Part of the impeccable style rises up from short-cut scenes, which leave you with an Impression, while avoiding any messy descent into emotional depth. This style is made entirely of perfectly-deployed and cool distancing devices, in fact, which is what makes such a horrifically violent film so sugary-sweet to swallow. In one of only three or four scenes in which we actually witness a conversation of any emotional depth, this one between the Driver and the long-time mentor who has unwittingly betrayed him, a sort of "I coulda-been-a-contender" moment, Winding Refn lifts us in and out of it, cutting away and back, very gently dropping us out of the scene and back into it so that we... well, so we don't get too upset. So we don't get too emotionally involved. He uses audio in the same way, uses it like a great master, sometimes to build tension, as in the scene where the sound of a stopwatch ticking in silence becomes very nearly unbearable. Mostly, though, he uses it like exact dosages of morphine, so that (for instance) a well-placed, hypnotic song lifts you just far enough above an ugliness that you are untroubled by it.
The film "feels" a little like Soderbergh's hypnotic the Limey and a little like 2010's the American, that George Clooney euro-esque existenz-noir, both of which were probably inspired by le Samourai and those old existential gems from the '60s.
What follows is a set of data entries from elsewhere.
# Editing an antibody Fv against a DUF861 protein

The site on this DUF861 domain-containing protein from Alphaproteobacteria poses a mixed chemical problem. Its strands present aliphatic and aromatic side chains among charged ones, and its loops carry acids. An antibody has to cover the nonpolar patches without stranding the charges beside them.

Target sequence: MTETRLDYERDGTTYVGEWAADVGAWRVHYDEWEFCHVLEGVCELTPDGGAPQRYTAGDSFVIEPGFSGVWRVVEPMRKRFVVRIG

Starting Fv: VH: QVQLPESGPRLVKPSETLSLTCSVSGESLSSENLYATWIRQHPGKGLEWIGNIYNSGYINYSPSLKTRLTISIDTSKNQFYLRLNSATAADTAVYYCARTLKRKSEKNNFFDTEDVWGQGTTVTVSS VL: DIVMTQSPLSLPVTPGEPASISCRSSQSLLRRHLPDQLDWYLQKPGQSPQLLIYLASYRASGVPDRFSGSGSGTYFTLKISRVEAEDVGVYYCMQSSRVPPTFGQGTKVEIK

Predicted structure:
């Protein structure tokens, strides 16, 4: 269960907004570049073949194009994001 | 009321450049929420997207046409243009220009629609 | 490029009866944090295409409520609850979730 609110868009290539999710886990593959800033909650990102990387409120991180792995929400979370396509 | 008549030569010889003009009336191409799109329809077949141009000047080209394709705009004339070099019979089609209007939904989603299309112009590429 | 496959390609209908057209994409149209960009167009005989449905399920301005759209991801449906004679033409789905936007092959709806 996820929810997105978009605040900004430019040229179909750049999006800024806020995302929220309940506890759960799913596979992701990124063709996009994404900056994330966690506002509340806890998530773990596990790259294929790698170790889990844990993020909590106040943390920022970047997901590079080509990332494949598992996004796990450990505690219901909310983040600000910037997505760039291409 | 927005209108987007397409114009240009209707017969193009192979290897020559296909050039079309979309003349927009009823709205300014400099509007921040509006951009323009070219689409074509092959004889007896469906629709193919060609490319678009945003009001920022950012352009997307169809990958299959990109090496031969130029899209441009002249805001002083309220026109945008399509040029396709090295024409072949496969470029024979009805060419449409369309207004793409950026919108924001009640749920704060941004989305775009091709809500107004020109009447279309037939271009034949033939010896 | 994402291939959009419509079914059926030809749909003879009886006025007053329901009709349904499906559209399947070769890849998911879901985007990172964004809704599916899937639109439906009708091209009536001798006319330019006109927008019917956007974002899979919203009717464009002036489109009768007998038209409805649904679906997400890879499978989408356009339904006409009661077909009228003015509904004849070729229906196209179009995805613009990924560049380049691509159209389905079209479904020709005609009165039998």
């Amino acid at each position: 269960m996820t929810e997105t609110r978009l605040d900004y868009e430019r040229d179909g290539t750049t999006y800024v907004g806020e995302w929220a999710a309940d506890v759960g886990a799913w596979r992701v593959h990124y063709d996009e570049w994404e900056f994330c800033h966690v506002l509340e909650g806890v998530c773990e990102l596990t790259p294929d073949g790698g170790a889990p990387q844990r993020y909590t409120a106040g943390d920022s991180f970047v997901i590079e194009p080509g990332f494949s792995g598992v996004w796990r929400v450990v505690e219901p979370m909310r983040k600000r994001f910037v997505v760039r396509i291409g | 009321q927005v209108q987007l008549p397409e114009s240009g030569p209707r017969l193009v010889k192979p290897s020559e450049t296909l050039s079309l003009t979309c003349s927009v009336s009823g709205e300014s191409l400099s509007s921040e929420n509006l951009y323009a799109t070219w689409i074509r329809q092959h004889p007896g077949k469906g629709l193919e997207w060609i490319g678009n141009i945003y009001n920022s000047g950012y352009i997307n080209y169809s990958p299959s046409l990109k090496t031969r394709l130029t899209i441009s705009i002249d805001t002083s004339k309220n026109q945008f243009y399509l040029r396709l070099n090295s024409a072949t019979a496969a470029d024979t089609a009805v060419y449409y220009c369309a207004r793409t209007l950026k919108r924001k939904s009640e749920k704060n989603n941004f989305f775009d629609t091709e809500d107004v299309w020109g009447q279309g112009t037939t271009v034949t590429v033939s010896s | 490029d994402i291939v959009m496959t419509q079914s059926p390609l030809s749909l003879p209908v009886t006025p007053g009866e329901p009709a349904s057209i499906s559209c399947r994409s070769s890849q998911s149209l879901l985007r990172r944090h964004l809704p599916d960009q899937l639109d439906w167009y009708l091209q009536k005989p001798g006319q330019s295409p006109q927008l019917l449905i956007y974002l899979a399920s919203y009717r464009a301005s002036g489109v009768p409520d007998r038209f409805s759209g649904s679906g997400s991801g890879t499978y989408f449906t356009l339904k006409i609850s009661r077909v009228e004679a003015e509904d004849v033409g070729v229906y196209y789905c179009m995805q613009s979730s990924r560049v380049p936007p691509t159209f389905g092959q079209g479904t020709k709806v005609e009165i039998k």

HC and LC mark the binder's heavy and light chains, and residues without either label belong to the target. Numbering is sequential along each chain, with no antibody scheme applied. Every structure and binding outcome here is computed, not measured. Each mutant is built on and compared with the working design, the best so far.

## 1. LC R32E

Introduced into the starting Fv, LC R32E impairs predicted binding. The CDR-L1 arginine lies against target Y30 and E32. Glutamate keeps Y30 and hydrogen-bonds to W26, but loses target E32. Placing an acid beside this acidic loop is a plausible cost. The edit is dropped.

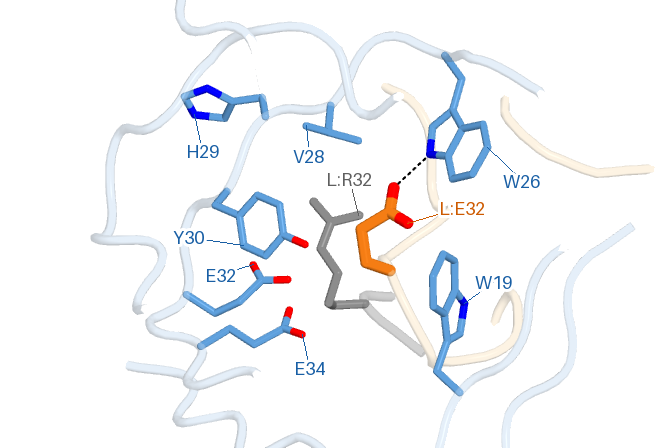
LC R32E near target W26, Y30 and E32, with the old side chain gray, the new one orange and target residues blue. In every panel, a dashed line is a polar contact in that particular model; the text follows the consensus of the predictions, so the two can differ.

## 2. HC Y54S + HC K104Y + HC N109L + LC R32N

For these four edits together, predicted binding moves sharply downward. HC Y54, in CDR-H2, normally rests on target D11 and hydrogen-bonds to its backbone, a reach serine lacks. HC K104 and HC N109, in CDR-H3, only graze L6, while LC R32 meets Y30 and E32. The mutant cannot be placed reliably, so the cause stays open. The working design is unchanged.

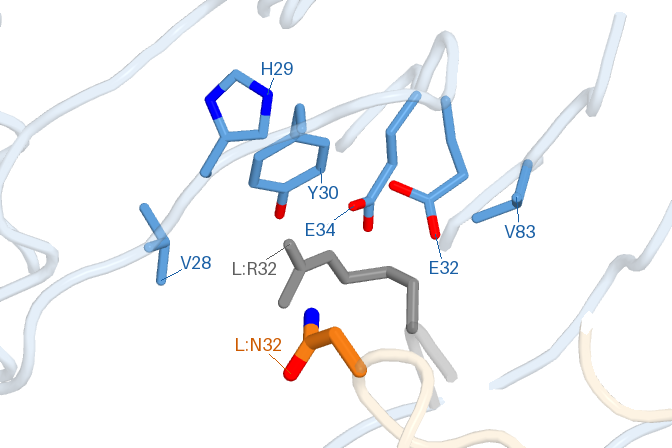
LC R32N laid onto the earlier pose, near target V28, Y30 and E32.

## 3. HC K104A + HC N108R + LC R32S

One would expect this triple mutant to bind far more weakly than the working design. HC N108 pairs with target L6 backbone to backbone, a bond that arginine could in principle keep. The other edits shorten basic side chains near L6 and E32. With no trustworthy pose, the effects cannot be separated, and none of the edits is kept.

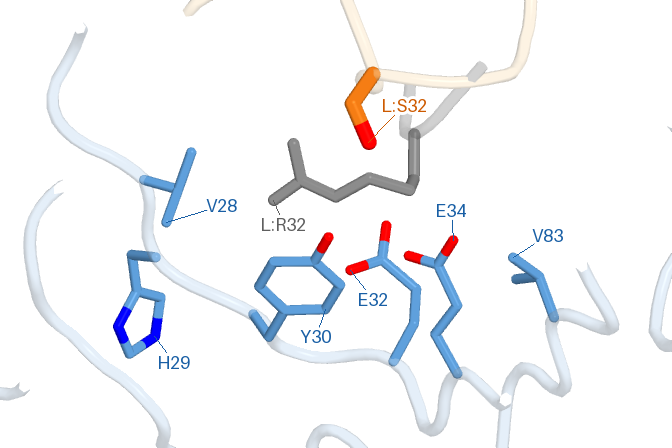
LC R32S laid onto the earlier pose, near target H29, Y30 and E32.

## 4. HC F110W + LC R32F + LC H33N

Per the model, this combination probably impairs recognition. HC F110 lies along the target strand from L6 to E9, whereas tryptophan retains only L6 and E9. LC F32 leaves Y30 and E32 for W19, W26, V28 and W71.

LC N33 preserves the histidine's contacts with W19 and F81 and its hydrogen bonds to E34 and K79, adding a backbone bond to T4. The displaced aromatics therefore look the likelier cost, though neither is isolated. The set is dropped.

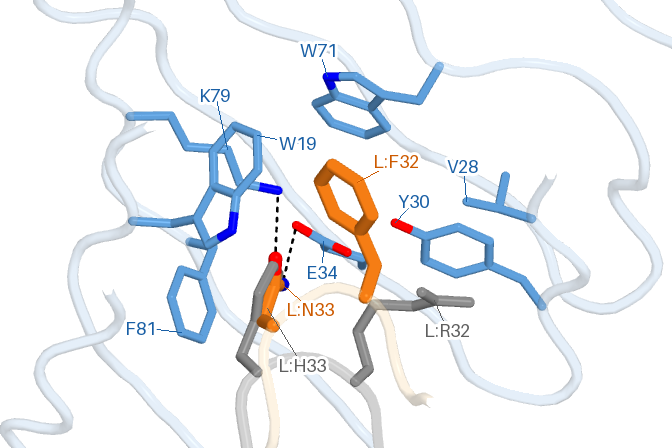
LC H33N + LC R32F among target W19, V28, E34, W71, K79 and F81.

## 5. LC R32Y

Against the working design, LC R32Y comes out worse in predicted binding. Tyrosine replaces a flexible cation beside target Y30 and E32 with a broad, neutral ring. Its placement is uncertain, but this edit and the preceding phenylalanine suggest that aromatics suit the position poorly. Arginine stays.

I prefer the American to this, largely because it was not so exquisitely controlled, and both the script and the actors were given some room to breathe and move around, with questions raised and left hanging, allowing the coldness of space between characters a very palpable influence.
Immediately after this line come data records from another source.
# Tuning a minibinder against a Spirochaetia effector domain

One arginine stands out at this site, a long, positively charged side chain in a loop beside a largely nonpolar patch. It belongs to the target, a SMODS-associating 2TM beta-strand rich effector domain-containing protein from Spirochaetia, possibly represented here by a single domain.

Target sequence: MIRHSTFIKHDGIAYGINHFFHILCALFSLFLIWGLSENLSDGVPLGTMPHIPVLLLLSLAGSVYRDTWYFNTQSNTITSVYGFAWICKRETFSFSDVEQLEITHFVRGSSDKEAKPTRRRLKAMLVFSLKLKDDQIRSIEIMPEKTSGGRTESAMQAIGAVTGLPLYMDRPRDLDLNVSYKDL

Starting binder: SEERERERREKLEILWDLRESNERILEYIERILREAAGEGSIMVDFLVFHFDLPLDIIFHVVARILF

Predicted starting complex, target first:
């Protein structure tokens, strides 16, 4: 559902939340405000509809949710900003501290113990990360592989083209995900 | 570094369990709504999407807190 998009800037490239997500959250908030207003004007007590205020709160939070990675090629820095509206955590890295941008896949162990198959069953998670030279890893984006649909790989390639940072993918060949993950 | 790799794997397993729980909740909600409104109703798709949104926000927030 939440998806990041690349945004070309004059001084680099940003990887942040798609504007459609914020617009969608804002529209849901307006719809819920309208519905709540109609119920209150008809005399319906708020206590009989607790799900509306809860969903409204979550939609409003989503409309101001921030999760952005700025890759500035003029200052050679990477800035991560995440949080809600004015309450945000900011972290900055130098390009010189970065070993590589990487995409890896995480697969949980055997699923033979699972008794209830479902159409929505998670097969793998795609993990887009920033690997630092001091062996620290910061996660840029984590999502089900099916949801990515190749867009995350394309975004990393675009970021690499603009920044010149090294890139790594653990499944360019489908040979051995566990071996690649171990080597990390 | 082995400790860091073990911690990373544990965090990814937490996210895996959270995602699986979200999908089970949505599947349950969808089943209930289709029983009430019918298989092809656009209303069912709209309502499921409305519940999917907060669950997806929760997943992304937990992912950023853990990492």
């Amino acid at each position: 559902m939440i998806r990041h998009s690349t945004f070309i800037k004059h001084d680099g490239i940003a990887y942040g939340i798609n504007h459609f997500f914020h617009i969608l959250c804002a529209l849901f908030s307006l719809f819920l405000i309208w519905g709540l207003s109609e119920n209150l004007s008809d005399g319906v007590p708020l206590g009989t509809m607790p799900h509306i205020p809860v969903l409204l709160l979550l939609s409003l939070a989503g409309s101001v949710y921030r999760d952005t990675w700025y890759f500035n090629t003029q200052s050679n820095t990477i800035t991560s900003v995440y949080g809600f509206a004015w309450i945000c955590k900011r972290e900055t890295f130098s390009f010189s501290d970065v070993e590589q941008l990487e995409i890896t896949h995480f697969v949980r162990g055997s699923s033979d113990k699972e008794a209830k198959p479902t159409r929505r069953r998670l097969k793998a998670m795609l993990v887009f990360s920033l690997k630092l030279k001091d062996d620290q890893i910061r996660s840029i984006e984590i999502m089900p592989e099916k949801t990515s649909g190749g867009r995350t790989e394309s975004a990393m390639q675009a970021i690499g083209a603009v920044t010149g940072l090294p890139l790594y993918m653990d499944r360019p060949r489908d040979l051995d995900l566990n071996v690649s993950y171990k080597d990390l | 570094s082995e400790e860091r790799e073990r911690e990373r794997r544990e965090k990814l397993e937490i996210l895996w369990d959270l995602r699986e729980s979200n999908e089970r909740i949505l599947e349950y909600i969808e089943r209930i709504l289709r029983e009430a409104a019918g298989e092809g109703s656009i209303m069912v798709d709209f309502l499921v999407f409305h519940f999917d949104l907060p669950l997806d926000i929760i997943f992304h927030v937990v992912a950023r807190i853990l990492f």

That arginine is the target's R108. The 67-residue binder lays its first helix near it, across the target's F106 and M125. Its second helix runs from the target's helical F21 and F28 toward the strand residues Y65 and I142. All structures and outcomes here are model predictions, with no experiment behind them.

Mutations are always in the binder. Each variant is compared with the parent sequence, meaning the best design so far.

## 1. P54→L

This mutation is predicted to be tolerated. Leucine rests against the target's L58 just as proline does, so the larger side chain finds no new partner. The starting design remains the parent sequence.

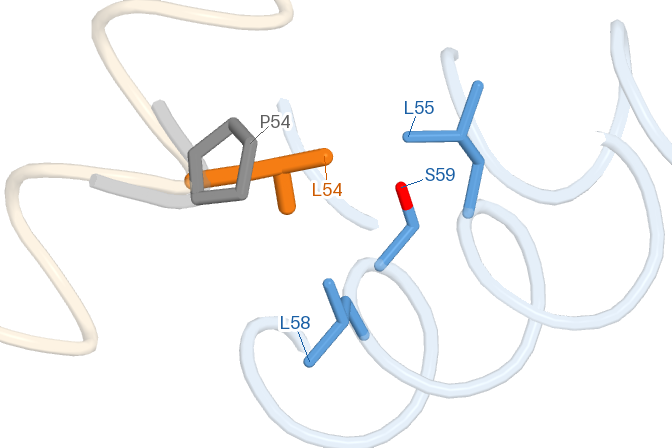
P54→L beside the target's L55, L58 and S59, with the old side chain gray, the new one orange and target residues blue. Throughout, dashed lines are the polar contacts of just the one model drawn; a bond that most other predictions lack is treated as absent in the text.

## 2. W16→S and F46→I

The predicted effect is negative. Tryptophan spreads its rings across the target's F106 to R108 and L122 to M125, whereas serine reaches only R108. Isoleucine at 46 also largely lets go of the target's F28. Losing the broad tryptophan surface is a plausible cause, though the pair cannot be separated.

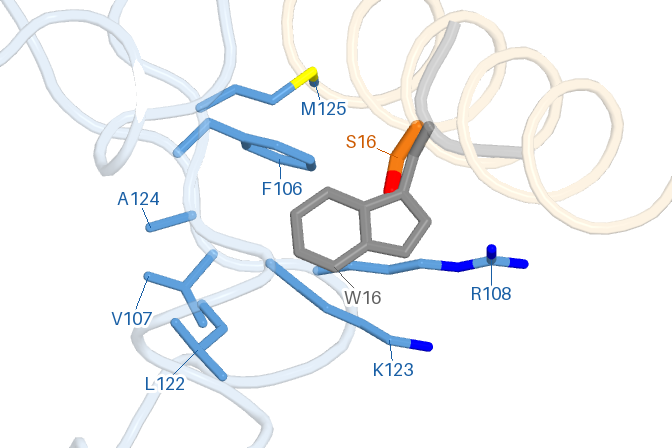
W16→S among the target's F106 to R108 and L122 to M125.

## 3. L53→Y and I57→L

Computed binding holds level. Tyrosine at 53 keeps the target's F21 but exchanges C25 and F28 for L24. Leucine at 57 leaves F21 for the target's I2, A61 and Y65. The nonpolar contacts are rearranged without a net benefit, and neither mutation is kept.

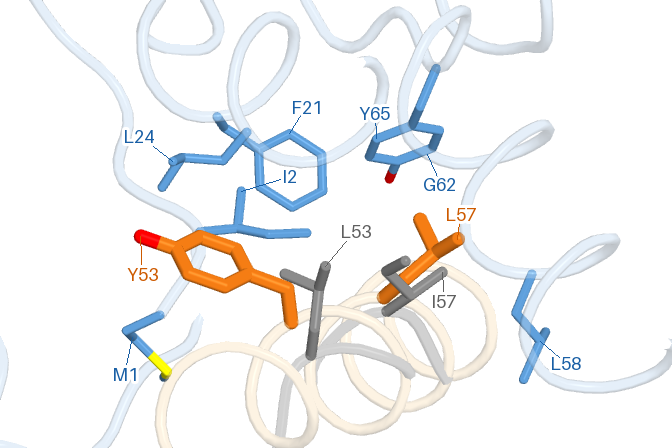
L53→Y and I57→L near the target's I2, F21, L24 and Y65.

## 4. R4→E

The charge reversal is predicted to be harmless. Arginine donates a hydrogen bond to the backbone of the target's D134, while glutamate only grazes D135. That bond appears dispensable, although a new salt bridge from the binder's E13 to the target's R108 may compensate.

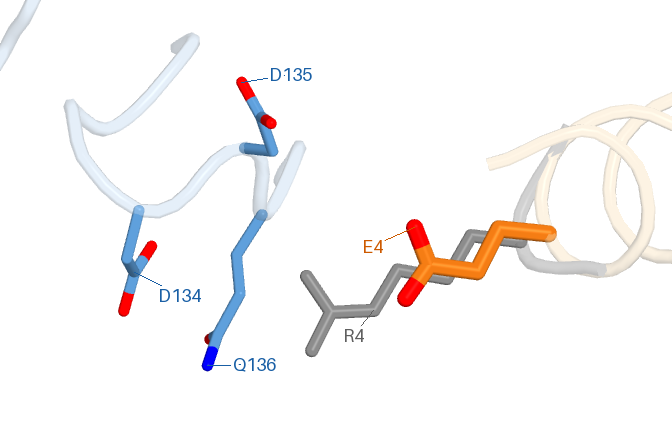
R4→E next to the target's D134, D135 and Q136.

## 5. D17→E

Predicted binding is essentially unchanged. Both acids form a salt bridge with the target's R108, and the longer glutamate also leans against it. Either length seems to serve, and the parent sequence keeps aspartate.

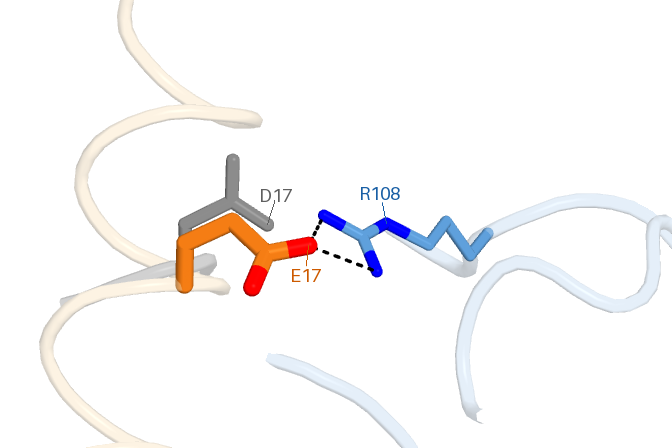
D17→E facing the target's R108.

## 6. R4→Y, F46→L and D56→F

Still, if you're going to exert iron-fisted control, do it with the mastery that Winding Refn does here. There's a shot, an absurd shot, really, but so brazen I cannot resist it: the Driver has just taken his full plunge into the violence which will subsume him by killing two thugs who have been sent to a motel room to take him out. In the silence amidst the carnage afterwards, his face gore-slimed, he looks around a corner for an extended moment, then slowly backs into the shadow, then around so he disappears, inch by inch, behind the door jamb. It is an absurdly obvious visual metaphor, yet, as is so much of this film, almost euphorically enjoyable.
Winding Refn's last film, Valhalla Rising, seduced me utterly, largely with its use of music and sound, and also, of course, with the ineffable Mads Mikkelsen. In that film, I bought the violence: it seemed he caught the physical heaviness of brutality without flinching but also without overemphasizing it. Drive is a horse of s different color, its exploding heads and gratuitous acts of cruelty pushed to cartoonish extremes, which in itself is a distancing device of another stripe. If you convince us to laugh at the violence, we will not feel its brunt.